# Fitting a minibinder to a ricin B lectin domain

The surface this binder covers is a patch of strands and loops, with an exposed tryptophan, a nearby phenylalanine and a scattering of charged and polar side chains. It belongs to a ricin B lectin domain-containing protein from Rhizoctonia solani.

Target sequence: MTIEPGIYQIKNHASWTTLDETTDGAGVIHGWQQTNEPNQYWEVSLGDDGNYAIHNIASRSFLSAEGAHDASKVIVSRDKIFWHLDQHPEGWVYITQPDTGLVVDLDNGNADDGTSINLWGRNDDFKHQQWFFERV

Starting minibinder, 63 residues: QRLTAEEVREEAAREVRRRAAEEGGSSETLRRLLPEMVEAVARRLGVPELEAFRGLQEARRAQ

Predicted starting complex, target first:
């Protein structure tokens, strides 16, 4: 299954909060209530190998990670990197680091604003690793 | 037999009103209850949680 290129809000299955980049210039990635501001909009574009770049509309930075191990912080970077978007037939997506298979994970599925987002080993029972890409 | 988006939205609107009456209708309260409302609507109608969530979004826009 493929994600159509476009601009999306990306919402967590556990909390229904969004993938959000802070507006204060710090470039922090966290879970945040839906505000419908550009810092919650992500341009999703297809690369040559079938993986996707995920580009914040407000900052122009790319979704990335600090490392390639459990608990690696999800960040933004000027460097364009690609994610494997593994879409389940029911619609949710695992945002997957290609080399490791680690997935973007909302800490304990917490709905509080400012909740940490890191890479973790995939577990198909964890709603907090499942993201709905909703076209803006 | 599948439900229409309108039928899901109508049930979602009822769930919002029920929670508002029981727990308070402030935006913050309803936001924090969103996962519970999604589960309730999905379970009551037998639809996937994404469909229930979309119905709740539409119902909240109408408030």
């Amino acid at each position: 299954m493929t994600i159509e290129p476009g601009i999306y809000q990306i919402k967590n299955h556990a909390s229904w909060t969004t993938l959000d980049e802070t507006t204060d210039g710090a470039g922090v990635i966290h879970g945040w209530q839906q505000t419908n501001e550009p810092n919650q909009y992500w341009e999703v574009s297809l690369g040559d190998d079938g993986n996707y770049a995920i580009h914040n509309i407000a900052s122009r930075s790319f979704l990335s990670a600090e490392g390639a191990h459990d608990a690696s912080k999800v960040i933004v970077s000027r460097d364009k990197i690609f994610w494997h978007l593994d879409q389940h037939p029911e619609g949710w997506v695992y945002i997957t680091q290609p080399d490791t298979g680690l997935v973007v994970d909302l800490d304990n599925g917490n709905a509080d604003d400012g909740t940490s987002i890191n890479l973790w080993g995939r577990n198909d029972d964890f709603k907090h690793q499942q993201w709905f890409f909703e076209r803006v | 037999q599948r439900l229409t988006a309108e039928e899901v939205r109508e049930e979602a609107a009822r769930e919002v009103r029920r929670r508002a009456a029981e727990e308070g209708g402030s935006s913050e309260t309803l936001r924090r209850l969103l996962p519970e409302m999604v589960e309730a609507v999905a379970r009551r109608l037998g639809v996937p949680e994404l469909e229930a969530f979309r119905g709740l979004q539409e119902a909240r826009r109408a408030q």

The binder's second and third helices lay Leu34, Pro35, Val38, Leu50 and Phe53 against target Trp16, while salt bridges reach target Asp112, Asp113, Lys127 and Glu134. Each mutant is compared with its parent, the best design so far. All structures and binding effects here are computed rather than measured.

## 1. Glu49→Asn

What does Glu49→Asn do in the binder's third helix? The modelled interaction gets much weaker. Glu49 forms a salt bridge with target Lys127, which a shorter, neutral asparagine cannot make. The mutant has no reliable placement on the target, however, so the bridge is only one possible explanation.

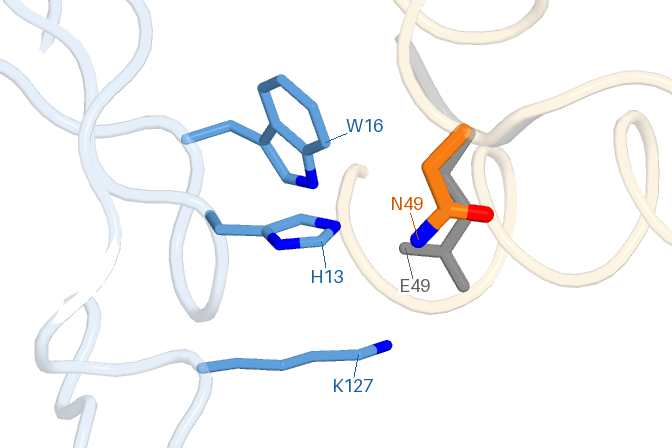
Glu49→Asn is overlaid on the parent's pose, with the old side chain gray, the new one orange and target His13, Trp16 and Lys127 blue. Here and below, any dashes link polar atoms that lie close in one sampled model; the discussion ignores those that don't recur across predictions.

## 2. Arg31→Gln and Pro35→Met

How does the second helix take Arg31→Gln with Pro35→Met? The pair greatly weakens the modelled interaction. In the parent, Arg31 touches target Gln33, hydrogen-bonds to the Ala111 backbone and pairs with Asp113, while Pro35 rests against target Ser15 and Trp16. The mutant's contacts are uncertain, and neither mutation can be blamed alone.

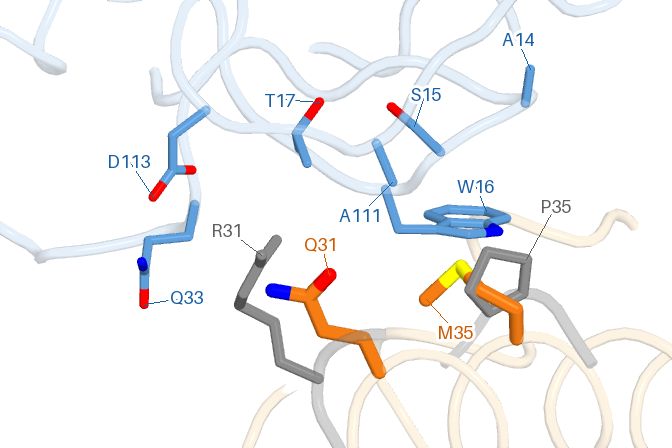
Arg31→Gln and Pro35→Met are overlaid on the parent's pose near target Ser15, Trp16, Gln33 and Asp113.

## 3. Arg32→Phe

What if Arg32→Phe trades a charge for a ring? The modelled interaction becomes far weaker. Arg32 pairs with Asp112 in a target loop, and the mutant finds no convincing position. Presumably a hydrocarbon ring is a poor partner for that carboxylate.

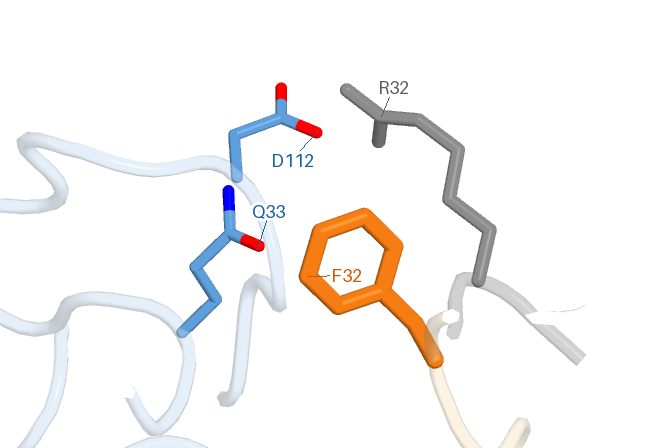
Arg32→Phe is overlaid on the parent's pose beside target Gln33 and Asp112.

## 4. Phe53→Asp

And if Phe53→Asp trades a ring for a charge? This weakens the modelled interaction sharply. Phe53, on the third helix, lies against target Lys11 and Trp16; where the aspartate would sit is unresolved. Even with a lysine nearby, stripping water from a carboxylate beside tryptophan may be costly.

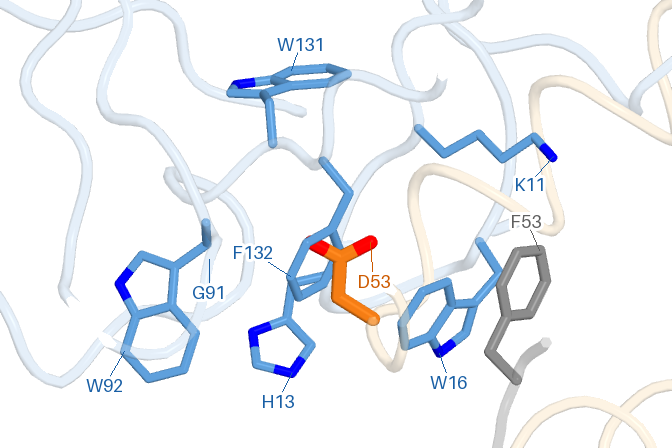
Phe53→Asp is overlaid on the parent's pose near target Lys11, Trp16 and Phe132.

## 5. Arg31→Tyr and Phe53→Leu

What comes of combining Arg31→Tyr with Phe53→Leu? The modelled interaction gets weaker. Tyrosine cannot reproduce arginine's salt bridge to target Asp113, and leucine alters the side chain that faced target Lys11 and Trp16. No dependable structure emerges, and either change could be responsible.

- EXERCISE OBJECTIVE: Collect, from the material above, every line containing the word "weakens".

- THE ANSWER:
How does the second helix take Arg31→Gln with Pro35→Met? The pair greatly weakens the modelled interaction. In the parent, Arg31 touches target Gln33, hydrogen-bonds to the Ala111 backbone and pairs with Asp113, while Pro35 rests against target Ser15 and Trp16. The mutant's contacts are uncertain, and neither mutation can be blamed alone.
And if Phe53→Asp trades a ring for a charge? This weakens the modelled interaction sharply. Phe53, on the third helix, lies against target Lys11 and Trp16; where the aspartate would sit is unresolved. Even with a lysine nearby, stripping water from a carboxylate beside tryptophan may be costly.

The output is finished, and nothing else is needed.